Work to complete: Gather every line of the entries that includes the word "residues".

◇ ◇ ◇ ◇ ◇

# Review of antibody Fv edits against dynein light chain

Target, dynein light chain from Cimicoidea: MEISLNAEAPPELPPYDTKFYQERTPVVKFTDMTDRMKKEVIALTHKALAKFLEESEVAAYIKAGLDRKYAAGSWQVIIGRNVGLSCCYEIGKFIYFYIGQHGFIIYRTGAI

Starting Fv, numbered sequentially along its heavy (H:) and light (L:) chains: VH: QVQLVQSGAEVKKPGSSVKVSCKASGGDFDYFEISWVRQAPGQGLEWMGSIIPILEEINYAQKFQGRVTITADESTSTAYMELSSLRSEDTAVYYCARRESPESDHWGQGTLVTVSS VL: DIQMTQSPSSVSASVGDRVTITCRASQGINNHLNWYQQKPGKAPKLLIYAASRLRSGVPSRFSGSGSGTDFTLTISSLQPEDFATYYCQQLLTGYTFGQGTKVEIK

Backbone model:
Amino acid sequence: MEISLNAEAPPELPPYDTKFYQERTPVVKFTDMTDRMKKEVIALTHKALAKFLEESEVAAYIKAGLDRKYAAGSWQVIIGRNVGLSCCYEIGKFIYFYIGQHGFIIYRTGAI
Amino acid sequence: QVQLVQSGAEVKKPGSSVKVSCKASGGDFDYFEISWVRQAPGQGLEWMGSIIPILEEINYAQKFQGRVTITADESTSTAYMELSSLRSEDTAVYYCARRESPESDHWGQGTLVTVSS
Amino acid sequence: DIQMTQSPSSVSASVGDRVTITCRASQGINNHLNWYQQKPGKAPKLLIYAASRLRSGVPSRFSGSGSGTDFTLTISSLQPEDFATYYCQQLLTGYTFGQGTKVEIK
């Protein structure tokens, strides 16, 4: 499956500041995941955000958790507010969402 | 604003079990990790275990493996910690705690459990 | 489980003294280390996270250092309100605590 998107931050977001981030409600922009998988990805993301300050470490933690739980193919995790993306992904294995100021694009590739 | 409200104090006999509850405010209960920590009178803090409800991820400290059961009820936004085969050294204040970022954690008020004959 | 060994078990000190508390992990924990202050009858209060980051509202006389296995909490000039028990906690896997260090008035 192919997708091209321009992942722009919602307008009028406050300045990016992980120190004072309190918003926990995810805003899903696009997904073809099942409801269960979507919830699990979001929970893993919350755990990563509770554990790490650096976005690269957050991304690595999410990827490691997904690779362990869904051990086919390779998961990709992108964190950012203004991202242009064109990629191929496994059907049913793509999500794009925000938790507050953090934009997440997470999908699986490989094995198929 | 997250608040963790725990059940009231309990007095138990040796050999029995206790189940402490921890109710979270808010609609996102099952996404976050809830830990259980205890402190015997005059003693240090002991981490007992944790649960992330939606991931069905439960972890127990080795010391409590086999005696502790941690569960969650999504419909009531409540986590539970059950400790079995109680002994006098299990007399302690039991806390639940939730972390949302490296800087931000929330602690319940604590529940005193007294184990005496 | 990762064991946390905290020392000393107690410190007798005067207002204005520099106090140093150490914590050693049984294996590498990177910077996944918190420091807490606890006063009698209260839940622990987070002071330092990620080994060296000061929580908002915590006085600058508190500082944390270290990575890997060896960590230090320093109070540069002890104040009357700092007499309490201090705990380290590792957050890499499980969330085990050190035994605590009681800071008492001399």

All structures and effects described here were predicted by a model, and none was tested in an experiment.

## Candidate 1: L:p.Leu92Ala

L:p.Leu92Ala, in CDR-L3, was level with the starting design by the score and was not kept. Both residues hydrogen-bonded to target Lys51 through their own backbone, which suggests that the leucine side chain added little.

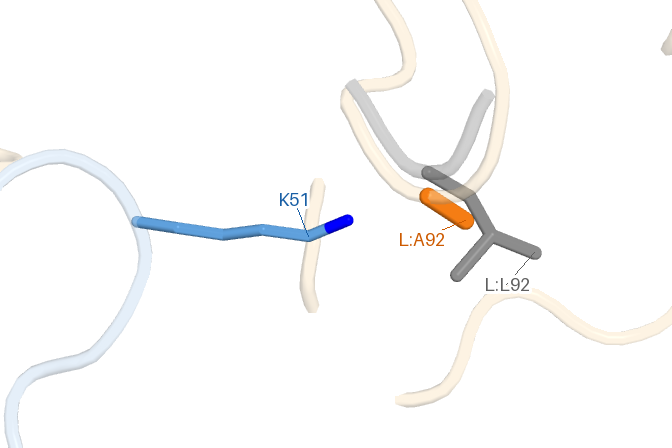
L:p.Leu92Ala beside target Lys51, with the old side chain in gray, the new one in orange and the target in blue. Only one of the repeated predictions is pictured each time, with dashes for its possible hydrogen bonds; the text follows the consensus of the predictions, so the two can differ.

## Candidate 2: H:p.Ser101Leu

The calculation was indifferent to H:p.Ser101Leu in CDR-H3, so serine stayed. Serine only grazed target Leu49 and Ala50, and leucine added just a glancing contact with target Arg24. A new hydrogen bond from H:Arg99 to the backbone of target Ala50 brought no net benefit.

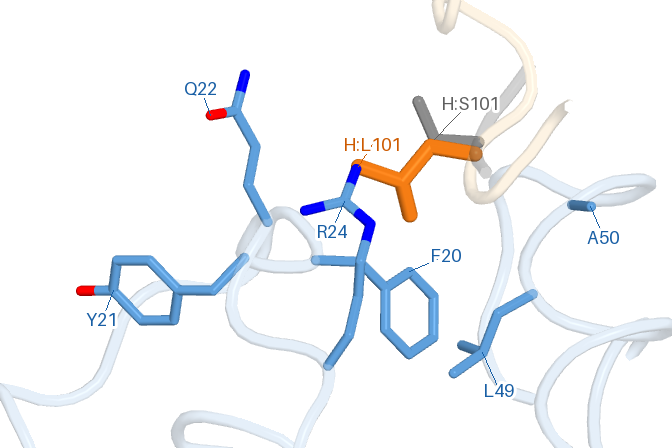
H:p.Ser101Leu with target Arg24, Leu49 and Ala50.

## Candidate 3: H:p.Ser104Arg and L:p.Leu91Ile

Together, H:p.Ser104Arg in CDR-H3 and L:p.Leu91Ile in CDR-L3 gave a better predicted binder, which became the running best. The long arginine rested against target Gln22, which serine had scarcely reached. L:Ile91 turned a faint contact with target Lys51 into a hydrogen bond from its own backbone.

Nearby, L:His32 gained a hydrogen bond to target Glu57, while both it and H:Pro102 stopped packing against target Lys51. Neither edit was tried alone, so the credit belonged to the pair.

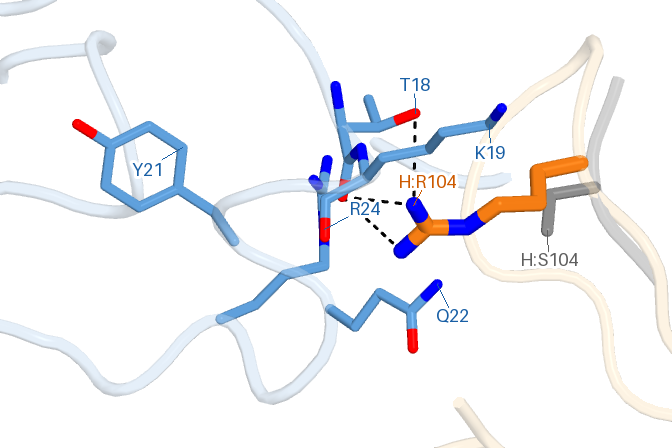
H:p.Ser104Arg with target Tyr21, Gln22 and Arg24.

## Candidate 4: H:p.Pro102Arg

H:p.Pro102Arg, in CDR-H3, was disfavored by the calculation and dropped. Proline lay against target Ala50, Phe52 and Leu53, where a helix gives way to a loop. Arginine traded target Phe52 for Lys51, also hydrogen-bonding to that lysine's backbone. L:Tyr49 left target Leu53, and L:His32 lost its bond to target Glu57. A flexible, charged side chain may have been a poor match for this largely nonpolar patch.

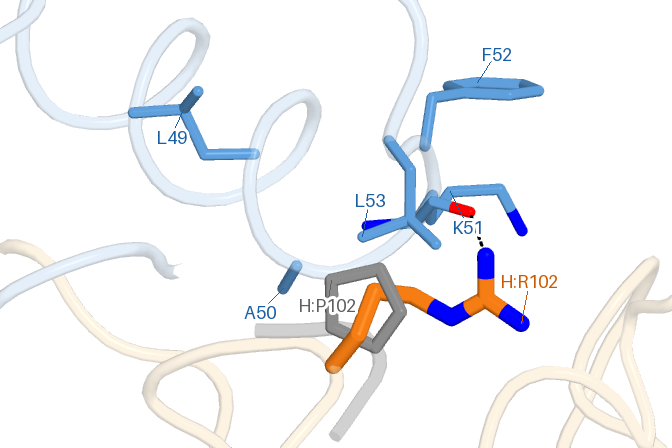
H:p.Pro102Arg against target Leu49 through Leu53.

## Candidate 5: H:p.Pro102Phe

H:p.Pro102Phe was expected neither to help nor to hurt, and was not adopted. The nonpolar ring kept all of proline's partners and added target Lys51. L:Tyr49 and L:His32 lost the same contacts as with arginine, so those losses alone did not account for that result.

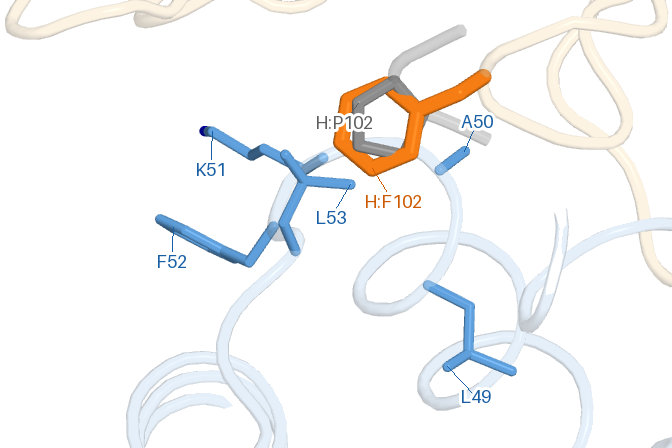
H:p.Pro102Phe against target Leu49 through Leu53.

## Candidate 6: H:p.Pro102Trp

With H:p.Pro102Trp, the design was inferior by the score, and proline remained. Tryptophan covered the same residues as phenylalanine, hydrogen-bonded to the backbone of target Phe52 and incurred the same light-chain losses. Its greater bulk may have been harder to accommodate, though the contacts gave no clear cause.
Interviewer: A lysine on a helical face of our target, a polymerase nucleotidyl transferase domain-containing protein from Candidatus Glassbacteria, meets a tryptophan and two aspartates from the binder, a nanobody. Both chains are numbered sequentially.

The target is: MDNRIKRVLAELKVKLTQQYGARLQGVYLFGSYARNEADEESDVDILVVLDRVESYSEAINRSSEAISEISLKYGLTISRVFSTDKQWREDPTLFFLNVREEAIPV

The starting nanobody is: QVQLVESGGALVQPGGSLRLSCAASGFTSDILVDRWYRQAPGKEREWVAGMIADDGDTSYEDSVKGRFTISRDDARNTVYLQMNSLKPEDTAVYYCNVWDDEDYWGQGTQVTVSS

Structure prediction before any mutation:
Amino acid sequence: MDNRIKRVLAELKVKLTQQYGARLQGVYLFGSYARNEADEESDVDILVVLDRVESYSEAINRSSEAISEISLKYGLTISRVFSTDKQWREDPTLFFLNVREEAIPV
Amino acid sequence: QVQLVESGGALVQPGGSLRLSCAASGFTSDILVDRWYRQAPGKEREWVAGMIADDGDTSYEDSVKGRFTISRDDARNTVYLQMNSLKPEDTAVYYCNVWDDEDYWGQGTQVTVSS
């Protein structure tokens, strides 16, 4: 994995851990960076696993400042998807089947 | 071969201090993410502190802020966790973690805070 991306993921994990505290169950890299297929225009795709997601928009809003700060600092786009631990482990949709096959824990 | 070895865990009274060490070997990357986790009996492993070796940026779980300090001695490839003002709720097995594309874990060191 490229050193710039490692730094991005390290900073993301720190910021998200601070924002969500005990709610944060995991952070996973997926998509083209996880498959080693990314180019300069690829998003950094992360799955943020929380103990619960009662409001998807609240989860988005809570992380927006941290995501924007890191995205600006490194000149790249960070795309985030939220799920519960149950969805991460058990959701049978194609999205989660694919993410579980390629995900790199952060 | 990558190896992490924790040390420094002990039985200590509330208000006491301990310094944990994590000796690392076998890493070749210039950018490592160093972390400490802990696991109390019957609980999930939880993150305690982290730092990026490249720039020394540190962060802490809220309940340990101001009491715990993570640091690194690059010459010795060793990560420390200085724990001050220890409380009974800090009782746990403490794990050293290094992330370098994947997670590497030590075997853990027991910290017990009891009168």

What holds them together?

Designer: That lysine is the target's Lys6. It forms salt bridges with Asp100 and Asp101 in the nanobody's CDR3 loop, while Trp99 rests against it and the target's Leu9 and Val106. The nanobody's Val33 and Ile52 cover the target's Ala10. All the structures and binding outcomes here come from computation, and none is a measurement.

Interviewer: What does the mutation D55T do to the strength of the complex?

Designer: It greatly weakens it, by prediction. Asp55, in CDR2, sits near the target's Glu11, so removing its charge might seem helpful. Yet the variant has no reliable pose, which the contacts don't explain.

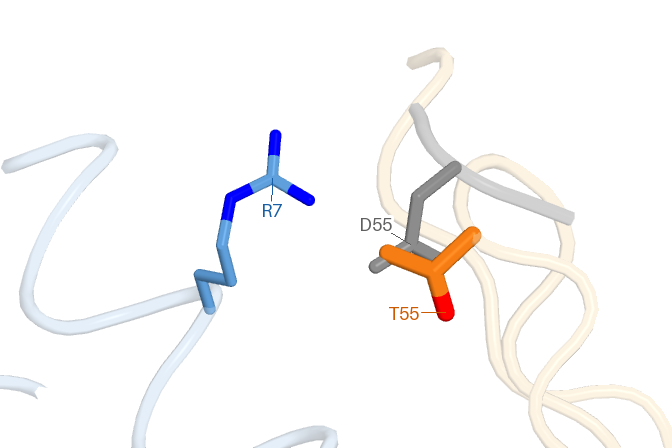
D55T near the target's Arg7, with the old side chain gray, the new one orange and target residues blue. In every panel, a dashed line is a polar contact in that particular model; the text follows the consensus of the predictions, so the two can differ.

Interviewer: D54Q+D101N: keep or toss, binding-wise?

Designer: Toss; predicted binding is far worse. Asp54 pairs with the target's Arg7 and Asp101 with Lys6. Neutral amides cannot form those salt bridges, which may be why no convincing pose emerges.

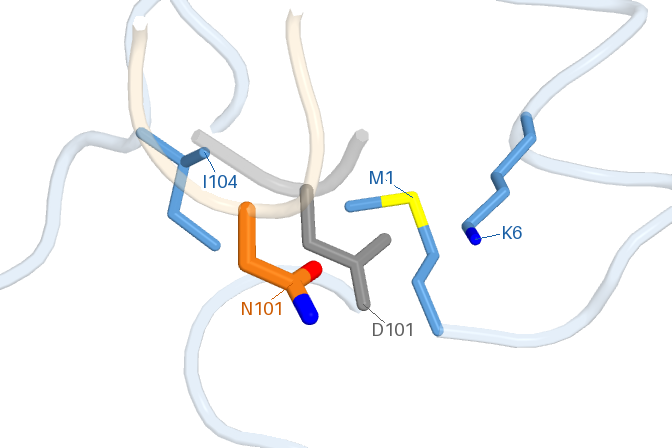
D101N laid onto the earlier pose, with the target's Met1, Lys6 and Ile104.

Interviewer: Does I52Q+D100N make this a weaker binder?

◇ ◇ ◇ ◇ ◇

Solution to the exercise:
L:p.Leu92Ala, in CDR-L3, was level with the starting design by the score and was not kept. Both residues hydrogen-bonded to target Lys51 through their own backbone, which suggests that the leucine side chain added little.
With H:p.Pro102Trp, the design was inferior by the score, and proline remained. Tryptophan covered the same residues as phenylalanine, hydrogen-bonded to the backbone of target Phe52 and incurred the same light-chain losses. Its greater bulk may have been harder to accommodate, though the contacts gave no clear cause.
D55T near the target's Arg7, with the old side chain gray, the new one orange and target residues blue. In every panel, a dashed line is a polar contact in that particular model; the text follows the consensus of the predictions, so the two can differ.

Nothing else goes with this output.